## [WHAT THIS TASK INVOLVES]
Copy all the lines of the listing below exactly. Skip the images.

## [EXERCISE DATA]
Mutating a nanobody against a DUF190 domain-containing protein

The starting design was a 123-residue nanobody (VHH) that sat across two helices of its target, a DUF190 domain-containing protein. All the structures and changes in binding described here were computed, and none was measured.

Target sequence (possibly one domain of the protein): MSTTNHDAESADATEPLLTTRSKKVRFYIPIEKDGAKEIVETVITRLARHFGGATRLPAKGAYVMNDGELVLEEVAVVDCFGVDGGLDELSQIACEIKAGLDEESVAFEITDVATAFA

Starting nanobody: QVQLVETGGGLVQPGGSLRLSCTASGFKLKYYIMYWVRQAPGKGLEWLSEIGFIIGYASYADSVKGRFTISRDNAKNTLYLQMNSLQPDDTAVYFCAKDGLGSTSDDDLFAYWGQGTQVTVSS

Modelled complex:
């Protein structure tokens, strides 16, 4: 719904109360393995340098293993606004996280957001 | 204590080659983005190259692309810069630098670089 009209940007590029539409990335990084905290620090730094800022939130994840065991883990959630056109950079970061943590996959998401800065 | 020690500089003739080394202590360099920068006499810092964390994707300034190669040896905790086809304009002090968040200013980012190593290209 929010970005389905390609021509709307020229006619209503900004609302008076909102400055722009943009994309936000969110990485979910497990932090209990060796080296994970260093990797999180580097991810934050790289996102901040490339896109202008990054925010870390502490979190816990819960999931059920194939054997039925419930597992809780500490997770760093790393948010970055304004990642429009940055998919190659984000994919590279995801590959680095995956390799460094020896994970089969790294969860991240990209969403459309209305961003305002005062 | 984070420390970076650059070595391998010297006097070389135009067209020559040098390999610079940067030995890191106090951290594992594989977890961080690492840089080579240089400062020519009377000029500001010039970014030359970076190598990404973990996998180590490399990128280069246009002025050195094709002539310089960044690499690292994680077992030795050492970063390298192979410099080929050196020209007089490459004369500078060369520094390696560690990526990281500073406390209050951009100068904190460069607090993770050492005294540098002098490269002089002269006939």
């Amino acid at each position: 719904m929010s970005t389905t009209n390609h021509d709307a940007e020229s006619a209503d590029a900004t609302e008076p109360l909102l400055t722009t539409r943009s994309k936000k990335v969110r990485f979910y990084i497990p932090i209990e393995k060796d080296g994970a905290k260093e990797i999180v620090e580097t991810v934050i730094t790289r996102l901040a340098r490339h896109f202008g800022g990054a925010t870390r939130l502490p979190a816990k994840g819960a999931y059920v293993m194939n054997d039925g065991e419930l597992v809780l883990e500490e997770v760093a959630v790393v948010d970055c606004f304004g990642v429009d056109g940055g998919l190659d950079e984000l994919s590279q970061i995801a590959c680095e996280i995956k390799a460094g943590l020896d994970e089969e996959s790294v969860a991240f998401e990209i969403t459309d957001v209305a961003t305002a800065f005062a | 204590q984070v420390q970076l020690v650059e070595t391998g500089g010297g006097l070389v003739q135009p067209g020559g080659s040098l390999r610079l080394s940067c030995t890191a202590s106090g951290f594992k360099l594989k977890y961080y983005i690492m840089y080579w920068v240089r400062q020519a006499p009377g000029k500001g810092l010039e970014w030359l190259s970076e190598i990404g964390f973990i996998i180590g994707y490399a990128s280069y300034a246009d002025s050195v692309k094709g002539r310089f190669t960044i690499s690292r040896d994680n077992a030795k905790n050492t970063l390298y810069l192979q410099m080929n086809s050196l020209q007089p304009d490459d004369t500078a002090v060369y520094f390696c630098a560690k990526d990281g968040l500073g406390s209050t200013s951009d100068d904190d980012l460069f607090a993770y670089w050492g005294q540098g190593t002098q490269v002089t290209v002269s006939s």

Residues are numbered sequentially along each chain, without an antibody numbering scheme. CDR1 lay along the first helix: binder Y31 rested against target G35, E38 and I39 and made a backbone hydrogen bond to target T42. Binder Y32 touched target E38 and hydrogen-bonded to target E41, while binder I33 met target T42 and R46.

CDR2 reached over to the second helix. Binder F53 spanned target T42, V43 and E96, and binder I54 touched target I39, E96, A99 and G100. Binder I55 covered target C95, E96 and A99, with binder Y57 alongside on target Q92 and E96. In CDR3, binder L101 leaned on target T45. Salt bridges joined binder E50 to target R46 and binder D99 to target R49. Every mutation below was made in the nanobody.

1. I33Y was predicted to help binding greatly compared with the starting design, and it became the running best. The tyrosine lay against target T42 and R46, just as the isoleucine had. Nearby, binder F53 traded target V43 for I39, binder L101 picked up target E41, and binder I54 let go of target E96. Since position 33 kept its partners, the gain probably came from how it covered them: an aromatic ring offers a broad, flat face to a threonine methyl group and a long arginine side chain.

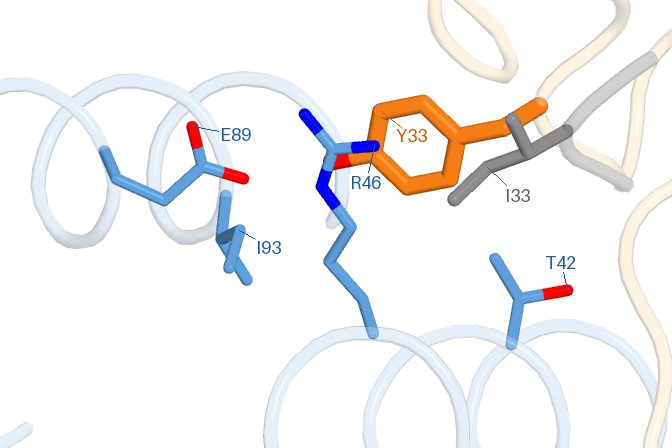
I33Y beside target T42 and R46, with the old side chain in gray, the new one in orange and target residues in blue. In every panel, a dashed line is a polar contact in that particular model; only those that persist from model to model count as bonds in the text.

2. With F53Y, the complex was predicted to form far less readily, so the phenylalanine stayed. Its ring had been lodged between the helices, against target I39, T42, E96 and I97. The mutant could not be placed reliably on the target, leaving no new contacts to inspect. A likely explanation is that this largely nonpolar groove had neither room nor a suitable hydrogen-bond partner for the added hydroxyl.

## [ANSWER SPACE]
Mutating a nanobody against a DUF190 domain-containing protein

The starting design was a 123-residue nanobody (VHH) that sat across two helices of its target, a DUF190 domain-containing protein. All the structures and changes in binding described here were computed, and none was measured.

Target sequence (possibly one domain of the protein): MSTTNHDAESADATEPLLTTRSKKVRFYIPIEKDGAKEIVETVITRLARHFGGATRLPAKGAYVMNDGELVLEEVAVVDCFGVDGGLDELSQIACEIKAGLDEESVAFEITDVATAFA

Starting nanobody: QVQLVETGGGLVQPGGSLRLSCTASGFKLKYYIMYWVRQAPGKGLEWLSEIGFIIGYASYADSVKGRFTISRDNAKNTLYLQMNSLQPDDTAVYFCAKDGLGSTSDDDLFAYWGQGTQVTVSS

Modelled complex:
């Protein structure tokens, strides 16, 4: 719904109360393995340098293993606004996280957001 | 204590080659983005190259692309810069630098670089 009209940007590029539409990335990084905290620090730094800022939130994840065991883990959630056109950079970061943590996959998401800065 | 020690500089003739080394202590360099920068006499810092964390994707300034190669040896905790086809304009002090968040200013980012190593290209 929010970005389905390609021509709307020229006619209503900004609302008076909102400055722009943009994309936000969110990485979910497990932090209990060796080296994970260093990797999180580097991810934050790289996102901040490339896109202008990054925010870390502490979190816990819960999931059920194939054997039925419930597992809780500490997770760093790393948010970055304004990642429009940055998919190659984000994919590279995801590959680095995956390799460094020896994970089969790294969860991240990209969403459309209305961003305002005062 | 984070420390970076650059070595391998010297006097070389135009067209020559040098390999610079940067030995890191106090951290594992594989977890961080690492840089080579240089400062020519009377000029500001010039970014030359970076190598990404973990996998180590490399990128280069246009002025050195094709002539310089960044690499690292994680077992030795050492970063390298192979410099080929050196020209007089490459004369500078060369520094390696560690990526990281500073406390209050951009100068904190460069607090993770050492005294540098002098490269002089002269006939």
């Amino acid at each position: 719904m929010s970005t389905t009209n390609h021509d709307a940007e020229s006619a209503d590029a900004t609302e008076p109360l909102l400055t722009t539409r943009s994309k936000k990335v969110r990485f979910y990084i497990p932090i209990e393995k060796d080296g994970a905290k260093e990797i999180v620090e580097t991810v934050i730094t790289r996102l901040a340098r490339h896109f202008g800022g990054a925010t870390r939130l502490p979190a816990k994840g819960a999931y059920v293993m194939n054997d039925g065991e419930l597992v809780l883990e500490e997770v760093a959630v790393v948010d970055c606004f304004g990642v429009d056109g940055g998919l190659d950079e984000l994919s590279q970061i995801a590959c680095e996280i995956k390799a460094g943590l020896d994970e089969e996959s790294v969860a991240f998401e990209i969403t459309d957001v209305a961003t305002a800065f005062a | 204590q984070v420390q970076l020690v650059e070595t391998g500089g010297g006097l070389v003739q135009p067209g020559g080659s040098l390999r610079l080394s940067c030995t890191a202590s106090g951290f594992k360099l594989k977890y961080y983005i690492m840089y080579w920068v240089r400062q020519a006499p009377g000029k500001g810092l010039e970014w030359l190259s970076e190598i990404g964390f973990i996998i180590g994707y490399a990128s280069y300034a246009d002025s050195v692309k094709g002539r310089f190669t960044i690499s690292r040896d994680n077992a030795k905790n050492t970063l390298y810069l192979q410099m080929n086809s050196l020209q007089p304009d490459d004369t500078a002090v060369y520094f390696c630098a560690k990526d990281g968040l500073g406390s209050t200013s951009d100068d904190d980012l460069f607090a993770y670089w050492g005294q540098g190593t002098q490269v002089t290209v002269s006939s």

Residues are numbered sequentially along each chain, without an antibody numbering scheme. CDR1 lay along the first helix: binder Y31 rested against target G35, E38 and I39 and made a backbone hydrogen bond to target T42. Binder Y32 touched target E38 and hydrogen-bonded to target E41, while binder I33 met target T42 and R46.

CDR2 reached over to the second helix. Binder F53 spanned target T42, V43 and E96, and binder I54 touched target I39, E96, A99 and G100. Binder I55 covered target C95, E96 and A99, with binder Y57 alongside on target Q92 and E96. In CDR3, binder L101 leaned on target T45. Salt bridges joined binder E50 to target R46 and binder D99 to target R49. Every mutation below was made in the nanobody.

1. I33Y was predicted to help binding greatly compared with the starting design, and it became the running best. The tyrosine lay against target T42 and R46, just as the isoleucine had. Nearby, binder F53 traded target V43 for I39, binder L101 picked up target E41, and binder I54 let go of target E96. Since position 33 kept its partners, the gain probably came from how it covered them: an aromatic ring offers a broad, flat face to a threonine methyl group and a long arginine side chain.

I33Y beside target T42 and R46, with the old side chain in gray, the new one in orange and target residues in blue. In every panel, a dashed line is a polar contact in that particular model; only those that persist from model to model count as bonds in the text.

2. With F53Y, the complex was predicted to form far less readily, so the phenylalanine stayed. Its ring had been lodged between the helices, against target I39, T42, E96 and I97. The mutant could not be placed reliably on the target, leaving no new contacts to inspect. A likely explanation is that this largely nonpolar groove had neither room nor a suitable hydrogen-bond partner for the added hydroxyl.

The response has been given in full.